■ YOUR TASK ■
All lines of the records below that contain the word "which" must be listed.

■ RECORDS SUPPLIED ■

◆ ◆ ◆ ◆ ◆ ◆ ◆

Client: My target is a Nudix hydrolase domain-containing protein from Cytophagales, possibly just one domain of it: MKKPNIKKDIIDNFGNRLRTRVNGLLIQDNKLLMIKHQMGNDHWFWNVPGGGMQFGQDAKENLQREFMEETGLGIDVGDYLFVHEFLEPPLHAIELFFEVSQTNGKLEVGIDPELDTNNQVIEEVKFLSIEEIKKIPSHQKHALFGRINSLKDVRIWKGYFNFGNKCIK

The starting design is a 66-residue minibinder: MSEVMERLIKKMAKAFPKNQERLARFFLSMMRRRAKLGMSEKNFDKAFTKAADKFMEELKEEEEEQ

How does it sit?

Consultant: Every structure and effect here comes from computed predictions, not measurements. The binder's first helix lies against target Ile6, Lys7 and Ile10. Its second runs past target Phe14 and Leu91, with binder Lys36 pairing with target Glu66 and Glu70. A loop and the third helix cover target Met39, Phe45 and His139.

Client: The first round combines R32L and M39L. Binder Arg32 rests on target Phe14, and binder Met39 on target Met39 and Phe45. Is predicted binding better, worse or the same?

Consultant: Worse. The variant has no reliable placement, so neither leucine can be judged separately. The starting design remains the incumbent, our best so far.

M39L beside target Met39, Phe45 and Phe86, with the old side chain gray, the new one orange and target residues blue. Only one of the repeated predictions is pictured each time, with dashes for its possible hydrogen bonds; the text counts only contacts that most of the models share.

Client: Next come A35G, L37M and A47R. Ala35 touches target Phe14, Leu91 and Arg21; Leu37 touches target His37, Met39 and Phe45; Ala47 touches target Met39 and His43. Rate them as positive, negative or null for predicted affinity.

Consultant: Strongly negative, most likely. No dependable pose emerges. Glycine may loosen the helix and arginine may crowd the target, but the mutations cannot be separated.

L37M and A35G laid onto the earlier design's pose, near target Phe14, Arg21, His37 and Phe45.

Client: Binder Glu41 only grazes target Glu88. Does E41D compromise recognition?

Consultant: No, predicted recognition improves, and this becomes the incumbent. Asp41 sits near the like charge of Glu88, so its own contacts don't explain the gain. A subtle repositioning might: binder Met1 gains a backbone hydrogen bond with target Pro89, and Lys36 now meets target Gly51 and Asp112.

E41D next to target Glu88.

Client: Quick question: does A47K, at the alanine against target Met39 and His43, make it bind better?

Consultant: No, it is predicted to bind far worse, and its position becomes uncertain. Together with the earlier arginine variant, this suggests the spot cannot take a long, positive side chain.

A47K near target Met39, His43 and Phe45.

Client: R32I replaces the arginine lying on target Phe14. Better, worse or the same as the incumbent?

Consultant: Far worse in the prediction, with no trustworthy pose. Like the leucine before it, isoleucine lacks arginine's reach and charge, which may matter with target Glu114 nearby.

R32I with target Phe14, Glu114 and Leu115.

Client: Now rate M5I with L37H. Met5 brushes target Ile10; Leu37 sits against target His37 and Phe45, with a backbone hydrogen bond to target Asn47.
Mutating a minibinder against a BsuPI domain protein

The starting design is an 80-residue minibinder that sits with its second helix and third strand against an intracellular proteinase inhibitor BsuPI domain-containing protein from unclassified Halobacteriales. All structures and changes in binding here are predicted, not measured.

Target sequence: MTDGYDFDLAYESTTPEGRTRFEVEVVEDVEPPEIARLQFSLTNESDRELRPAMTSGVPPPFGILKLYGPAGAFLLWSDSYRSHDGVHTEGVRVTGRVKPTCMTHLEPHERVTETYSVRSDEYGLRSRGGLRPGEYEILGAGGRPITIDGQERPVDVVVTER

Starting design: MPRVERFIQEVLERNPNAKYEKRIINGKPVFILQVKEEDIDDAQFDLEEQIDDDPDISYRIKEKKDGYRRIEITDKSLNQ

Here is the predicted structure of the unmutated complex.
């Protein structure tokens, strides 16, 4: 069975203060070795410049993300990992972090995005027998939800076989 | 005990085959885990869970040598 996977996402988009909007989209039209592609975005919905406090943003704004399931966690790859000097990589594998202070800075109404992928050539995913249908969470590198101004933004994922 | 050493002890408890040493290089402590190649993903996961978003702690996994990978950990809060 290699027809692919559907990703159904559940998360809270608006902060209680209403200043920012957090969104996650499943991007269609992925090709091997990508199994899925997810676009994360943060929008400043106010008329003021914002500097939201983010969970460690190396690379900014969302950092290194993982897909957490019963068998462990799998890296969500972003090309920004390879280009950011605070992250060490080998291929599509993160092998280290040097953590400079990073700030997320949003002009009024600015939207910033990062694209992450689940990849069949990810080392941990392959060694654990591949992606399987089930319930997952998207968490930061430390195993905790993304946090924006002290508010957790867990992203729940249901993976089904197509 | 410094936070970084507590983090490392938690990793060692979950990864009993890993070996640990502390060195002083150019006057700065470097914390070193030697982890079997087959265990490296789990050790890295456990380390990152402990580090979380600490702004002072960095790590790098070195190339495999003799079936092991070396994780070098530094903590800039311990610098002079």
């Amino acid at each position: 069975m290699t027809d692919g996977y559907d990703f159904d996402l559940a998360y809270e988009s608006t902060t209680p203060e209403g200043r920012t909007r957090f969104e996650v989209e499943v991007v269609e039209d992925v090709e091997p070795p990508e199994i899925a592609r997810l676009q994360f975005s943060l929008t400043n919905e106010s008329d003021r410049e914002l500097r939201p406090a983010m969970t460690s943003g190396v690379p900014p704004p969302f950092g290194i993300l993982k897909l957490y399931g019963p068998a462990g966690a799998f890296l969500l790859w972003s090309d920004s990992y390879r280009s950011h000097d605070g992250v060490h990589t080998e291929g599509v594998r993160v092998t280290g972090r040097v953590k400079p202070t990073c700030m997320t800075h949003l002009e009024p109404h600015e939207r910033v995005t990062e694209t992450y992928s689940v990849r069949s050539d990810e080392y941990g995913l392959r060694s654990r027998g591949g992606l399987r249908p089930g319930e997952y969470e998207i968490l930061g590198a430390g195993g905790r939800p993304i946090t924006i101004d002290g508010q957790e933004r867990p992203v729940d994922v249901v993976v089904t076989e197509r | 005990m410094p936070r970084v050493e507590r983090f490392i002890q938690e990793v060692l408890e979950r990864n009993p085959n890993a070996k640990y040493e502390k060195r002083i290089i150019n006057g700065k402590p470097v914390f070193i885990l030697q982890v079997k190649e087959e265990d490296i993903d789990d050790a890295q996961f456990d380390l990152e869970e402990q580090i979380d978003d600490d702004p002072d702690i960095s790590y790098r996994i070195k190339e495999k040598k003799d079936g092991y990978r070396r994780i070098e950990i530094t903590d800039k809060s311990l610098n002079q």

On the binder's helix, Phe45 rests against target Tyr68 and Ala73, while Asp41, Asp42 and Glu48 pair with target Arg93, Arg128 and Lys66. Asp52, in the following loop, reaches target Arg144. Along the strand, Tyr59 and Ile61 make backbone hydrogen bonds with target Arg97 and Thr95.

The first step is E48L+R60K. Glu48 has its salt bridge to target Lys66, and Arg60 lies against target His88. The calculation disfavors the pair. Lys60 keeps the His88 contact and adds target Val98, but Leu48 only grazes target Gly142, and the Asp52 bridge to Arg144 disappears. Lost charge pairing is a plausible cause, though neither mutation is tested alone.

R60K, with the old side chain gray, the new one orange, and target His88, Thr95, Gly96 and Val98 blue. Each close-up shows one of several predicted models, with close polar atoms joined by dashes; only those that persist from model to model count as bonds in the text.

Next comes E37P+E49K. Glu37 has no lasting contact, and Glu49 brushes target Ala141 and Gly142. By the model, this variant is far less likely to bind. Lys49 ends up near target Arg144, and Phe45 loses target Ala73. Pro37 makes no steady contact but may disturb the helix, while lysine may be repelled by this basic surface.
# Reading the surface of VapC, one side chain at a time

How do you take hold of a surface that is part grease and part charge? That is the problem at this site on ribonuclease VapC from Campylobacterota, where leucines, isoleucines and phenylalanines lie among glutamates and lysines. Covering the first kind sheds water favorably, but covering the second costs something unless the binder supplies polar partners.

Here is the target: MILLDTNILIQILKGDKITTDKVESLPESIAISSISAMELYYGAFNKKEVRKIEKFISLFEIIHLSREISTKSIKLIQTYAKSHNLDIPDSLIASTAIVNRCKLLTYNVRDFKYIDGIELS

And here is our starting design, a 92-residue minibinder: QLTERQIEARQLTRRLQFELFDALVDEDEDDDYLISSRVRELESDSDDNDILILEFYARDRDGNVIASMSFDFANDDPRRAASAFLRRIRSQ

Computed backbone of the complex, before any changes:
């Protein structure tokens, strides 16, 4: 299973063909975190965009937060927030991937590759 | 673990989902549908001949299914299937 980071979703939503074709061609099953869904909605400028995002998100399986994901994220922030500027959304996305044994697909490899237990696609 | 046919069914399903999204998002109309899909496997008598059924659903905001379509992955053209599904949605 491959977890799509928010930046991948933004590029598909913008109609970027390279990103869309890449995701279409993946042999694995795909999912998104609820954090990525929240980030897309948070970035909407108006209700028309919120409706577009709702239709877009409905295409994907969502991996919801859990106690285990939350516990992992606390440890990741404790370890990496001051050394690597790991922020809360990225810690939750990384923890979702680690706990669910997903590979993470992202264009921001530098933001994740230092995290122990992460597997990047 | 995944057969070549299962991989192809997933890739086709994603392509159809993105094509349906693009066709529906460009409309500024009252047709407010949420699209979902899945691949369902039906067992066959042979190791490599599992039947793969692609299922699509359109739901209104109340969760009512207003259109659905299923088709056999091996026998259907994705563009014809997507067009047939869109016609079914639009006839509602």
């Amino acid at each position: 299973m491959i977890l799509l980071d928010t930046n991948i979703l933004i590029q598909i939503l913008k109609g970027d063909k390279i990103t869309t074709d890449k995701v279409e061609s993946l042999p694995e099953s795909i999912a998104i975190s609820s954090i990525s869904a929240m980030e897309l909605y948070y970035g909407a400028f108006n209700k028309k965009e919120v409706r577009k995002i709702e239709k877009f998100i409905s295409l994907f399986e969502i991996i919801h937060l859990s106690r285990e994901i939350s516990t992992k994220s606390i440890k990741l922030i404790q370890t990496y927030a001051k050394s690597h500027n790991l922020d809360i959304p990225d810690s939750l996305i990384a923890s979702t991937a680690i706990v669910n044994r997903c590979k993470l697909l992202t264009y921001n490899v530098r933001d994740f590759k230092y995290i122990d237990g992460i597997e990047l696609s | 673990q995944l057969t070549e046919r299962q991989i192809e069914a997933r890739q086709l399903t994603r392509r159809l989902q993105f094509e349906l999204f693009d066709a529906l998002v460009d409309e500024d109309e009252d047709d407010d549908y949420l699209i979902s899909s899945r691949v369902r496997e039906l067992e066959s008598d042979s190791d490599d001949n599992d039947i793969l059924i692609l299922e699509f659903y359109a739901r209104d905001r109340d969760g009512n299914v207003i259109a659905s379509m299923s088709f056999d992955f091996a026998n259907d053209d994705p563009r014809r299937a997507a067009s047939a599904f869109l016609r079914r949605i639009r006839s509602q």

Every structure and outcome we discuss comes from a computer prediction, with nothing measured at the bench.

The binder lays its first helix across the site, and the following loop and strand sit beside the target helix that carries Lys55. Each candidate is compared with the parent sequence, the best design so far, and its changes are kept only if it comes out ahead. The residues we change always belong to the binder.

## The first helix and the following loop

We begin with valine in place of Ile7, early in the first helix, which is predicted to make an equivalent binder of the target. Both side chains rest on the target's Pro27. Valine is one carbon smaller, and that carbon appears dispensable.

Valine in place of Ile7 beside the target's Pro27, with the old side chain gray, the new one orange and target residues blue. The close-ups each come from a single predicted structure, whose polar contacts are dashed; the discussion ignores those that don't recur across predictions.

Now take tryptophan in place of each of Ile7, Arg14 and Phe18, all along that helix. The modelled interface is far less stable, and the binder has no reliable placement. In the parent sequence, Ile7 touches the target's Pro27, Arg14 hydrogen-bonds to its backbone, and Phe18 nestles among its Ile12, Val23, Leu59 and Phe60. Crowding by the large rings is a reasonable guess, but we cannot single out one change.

◆ ◆ ◆ ◆ ◆ ◆ ◆

■ ANSWER SECTION ■
Consultant: Far worse in the prediction, with no trustworthy pose. Like the leucine before it, isoleucine lacks arginine's reach and charge, which may matter with target Glu114 nearby.
We begin with valine in place of Ile7, early in the first helix, which is predicted to make an equivalent binder of the target. Both side chains rest on the target's Pro27. Valine is one carbon smaller, and that carbon appears dispensable.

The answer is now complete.